Unraveling the role of tyrosyl- and glycyl-tRNA synthetases in neurodegeneration - insights from Drosophila
30 April 2015
UAntwerp, Campus Drie Eiken, Building Q, Auditorium Fernand Nédée - Universiteitsplein 1 - 2610 Wilrijk (Antwerp)
4:30 PM - 6:30 PM
Prof Albena Jordanova, Prof Vincent Timmerman
PhD defence Biljana Ermanoska - Faculty of Pharmaceutical, Biomedical and Veterinary Sciences, Department of Biomedical Sciences
The aminoacyl‐tRNA synthetases (aaRSs) are ancient enzymes that catalyze the ligation of an amino acid to its cognate tRNA in a two‐step aminoacylation reaction. By ensuring the accurate translation of the genetic information into a functional protein, these enzymes are essential for each living cell. Nevertheless, genetic defects in six aaRSs are specifically inducing neurodegeneration of the peripheral nerves in humans, diagnosed as various subtypes of Charcot Marie Tooth (CMT) disease. Dominant mutations in YARS and GARS are causing Dominant Intermediate CMT type C (DI‐CMTC) and CMT type 2D, respectively. Importantly, not all mutations in YARS and GARS impair their enzymatic activity, making the loss of the canonical aminoacylation function unlikely to be the trigger of the peripheral neurodegeneration. It is currently unknown which function of the aaRSs is affected by the CMT‐causing mutations and how this leads to neurodegeneration.

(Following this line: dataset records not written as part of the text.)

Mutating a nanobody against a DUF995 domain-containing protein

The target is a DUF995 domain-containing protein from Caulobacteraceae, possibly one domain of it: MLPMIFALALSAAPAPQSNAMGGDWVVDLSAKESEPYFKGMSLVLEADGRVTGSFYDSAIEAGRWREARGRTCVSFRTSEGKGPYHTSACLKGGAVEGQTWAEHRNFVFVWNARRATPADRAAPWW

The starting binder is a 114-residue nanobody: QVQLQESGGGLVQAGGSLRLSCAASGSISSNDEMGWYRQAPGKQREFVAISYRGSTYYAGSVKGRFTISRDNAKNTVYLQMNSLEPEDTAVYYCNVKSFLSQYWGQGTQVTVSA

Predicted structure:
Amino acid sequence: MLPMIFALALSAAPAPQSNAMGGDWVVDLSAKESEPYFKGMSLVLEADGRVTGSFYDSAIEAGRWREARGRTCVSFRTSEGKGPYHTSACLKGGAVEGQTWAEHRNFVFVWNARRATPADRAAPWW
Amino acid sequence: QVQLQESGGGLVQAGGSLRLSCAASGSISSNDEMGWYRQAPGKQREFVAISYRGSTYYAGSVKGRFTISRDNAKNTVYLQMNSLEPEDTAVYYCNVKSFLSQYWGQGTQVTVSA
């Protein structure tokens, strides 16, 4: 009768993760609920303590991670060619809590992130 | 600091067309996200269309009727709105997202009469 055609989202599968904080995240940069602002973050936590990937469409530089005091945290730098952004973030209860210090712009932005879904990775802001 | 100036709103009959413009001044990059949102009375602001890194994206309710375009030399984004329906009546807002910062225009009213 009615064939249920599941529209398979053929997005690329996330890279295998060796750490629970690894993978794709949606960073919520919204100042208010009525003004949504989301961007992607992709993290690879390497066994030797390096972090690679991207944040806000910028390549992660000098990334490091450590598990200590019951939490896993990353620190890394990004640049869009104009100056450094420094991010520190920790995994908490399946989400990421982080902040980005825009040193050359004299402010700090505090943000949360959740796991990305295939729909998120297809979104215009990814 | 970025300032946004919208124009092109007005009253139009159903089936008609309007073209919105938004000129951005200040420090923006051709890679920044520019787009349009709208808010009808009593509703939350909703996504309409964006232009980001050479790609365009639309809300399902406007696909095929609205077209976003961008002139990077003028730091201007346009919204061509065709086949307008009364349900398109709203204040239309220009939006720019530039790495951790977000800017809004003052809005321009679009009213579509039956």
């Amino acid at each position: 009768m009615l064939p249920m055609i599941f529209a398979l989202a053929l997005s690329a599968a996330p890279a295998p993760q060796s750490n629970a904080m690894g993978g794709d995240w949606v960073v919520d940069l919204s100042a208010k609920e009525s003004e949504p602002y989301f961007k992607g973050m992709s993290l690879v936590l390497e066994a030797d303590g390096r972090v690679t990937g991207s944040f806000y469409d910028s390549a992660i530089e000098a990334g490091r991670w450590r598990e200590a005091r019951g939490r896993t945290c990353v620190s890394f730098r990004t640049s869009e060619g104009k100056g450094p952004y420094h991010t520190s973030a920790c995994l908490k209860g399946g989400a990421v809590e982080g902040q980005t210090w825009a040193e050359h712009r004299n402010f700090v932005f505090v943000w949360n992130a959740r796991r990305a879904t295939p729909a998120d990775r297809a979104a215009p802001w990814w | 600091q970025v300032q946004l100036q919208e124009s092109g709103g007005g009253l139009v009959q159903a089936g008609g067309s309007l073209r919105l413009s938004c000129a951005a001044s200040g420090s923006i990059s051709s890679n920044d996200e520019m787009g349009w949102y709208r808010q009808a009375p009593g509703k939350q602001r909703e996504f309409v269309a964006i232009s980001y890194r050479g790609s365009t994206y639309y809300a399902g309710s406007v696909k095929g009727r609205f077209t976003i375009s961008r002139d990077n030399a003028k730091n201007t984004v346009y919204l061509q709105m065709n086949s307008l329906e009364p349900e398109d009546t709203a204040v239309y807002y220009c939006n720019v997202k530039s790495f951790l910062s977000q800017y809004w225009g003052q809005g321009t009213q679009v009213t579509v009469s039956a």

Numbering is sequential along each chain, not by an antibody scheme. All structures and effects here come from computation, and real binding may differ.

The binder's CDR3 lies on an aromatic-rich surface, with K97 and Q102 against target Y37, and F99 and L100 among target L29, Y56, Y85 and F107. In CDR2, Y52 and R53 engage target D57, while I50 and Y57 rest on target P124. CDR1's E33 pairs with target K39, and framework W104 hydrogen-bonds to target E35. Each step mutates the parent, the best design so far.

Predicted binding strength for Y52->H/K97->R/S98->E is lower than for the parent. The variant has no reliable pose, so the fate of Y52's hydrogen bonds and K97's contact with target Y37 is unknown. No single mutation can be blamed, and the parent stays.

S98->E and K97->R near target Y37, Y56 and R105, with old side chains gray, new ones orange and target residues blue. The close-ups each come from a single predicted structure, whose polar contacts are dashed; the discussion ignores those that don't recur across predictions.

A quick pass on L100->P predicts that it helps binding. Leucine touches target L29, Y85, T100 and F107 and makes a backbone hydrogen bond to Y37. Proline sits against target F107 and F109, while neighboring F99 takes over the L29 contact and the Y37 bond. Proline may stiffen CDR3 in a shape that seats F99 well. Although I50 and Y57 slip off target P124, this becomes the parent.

Recently, we have described neurotoxic effects of the DI‐CMTC mutations in Drosophila, making this organism a valid model to study the underlying disease pathomechanism. Despite already fourteen CMT‐associated variations in GARS are described, none of them was successfully studied in an animal model thus far. As part of my PhD studies, we established a CMT2D model by expressing two pathogenic GARS mutations (G240R and P234KY) in Drosophila.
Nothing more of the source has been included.